◆ Task requirements ◆
Only lines holding "side" are needed; copy each of them from the data below.

─── Record set ───

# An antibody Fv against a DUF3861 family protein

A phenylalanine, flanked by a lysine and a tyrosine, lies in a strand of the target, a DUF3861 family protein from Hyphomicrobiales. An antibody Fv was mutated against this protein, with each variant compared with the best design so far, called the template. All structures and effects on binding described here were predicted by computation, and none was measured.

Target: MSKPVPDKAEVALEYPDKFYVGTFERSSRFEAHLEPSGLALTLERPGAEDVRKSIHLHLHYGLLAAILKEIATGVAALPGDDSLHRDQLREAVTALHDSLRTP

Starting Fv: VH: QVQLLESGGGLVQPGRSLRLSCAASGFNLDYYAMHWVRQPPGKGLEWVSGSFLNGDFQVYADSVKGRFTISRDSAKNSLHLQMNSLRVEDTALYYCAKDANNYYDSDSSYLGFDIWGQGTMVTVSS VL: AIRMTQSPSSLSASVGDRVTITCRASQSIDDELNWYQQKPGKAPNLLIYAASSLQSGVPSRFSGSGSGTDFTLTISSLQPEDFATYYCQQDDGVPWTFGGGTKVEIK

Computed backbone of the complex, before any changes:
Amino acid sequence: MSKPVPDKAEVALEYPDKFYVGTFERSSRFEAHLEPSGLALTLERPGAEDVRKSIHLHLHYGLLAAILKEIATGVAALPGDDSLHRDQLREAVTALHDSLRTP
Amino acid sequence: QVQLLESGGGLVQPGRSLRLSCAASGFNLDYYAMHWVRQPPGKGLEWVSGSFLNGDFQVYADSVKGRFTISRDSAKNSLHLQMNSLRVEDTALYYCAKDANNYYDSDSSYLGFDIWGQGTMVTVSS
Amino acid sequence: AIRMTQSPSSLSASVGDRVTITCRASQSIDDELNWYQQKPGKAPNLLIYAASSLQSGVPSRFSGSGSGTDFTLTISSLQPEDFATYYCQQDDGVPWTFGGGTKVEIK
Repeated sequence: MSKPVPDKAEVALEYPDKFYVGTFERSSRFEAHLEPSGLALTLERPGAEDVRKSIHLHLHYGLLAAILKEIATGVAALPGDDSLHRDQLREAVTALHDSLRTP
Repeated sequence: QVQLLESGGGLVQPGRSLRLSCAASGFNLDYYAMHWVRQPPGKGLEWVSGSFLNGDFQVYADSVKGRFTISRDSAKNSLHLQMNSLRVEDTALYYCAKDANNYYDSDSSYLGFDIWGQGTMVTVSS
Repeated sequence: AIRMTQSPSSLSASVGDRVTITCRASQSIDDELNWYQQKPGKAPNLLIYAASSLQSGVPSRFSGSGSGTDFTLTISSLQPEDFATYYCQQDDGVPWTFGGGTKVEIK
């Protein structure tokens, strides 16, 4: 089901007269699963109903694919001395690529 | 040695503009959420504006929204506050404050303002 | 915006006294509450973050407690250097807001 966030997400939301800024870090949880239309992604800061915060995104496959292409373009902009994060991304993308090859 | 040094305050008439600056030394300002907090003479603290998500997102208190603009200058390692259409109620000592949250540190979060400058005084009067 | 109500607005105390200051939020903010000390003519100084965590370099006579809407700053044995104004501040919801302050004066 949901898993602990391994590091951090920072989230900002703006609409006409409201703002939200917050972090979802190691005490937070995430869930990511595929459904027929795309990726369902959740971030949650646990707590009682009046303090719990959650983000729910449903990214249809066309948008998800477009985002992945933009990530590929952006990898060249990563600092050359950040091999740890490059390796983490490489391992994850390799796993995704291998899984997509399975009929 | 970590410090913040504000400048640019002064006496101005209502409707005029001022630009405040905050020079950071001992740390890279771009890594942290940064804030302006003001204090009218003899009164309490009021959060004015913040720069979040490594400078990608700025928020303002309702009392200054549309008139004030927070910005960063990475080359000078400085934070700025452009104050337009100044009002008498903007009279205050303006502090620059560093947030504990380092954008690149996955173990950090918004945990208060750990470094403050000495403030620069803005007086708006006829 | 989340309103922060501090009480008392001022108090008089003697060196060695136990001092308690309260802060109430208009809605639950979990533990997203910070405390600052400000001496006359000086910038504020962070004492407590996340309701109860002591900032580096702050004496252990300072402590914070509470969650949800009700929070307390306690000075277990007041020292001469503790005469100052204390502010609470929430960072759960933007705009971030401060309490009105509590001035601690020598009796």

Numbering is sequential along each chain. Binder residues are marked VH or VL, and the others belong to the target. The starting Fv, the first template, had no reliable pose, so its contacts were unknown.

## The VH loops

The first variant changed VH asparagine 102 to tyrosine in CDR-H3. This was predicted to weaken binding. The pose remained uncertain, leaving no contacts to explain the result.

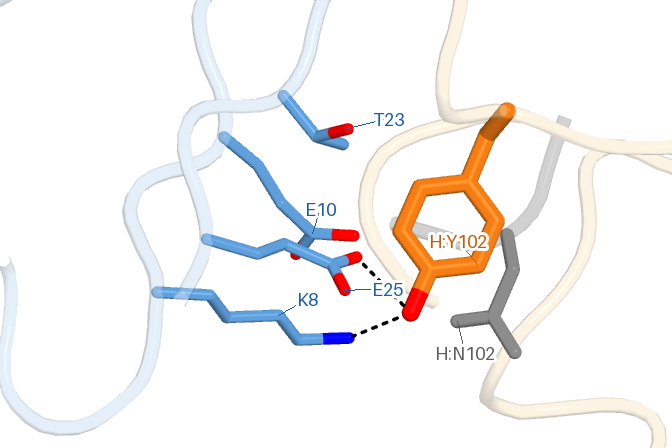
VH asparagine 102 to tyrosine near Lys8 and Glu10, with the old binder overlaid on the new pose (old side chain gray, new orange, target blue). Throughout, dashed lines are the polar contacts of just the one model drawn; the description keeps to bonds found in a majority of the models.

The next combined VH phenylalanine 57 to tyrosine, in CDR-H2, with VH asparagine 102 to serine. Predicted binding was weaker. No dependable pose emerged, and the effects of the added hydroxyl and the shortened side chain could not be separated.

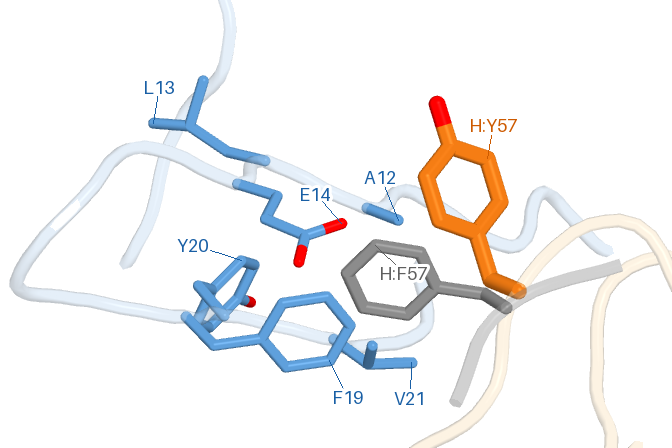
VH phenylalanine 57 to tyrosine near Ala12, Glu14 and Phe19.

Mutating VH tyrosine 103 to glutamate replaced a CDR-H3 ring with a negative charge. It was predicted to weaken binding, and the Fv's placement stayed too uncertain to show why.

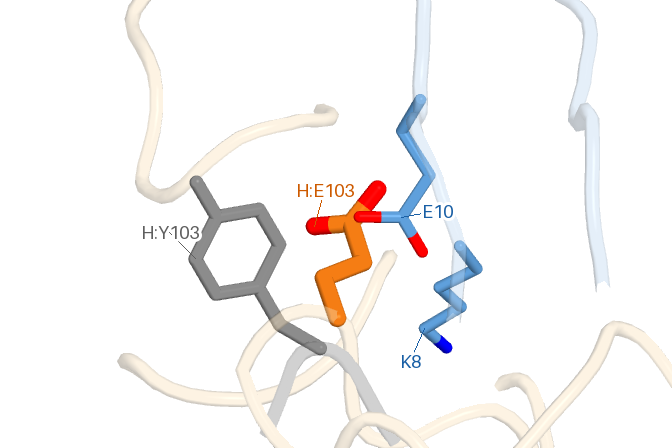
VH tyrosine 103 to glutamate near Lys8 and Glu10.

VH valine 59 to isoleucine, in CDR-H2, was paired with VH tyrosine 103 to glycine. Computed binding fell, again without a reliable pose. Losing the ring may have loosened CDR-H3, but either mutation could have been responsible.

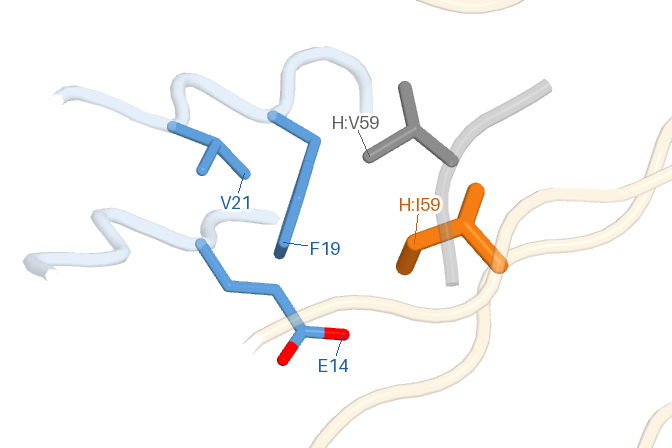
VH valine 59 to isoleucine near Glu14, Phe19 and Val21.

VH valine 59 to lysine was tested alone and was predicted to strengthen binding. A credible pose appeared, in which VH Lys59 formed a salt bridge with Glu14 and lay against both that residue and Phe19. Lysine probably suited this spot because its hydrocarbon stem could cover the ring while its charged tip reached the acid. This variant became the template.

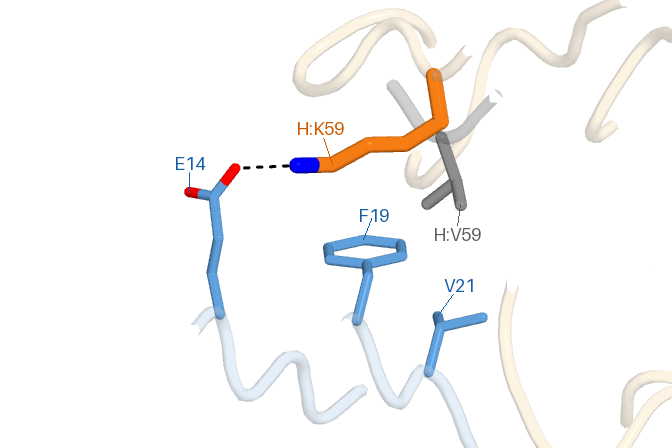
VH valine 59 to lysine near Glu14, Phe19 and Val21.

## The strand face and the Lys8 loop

───

◆ Response below ◆
VH asparagine 102 to tyrosine near Lys8 and Glu10, with the old binder overlaid on the new pose (old side chain gray, new orange, target blue). Throughout, dashed lines are the polar contacts of just the one model drawn; the description keeps to bonds found in a majority of the models.
The next combined VH phenylalanine 57 to tyrosine, in CDR-H2, with VH asparagine 102 to serine. Predicted binding was weaker. No dependable pose emerged, and the effects of the added hydroxyl and the shortened side chain could not be separated.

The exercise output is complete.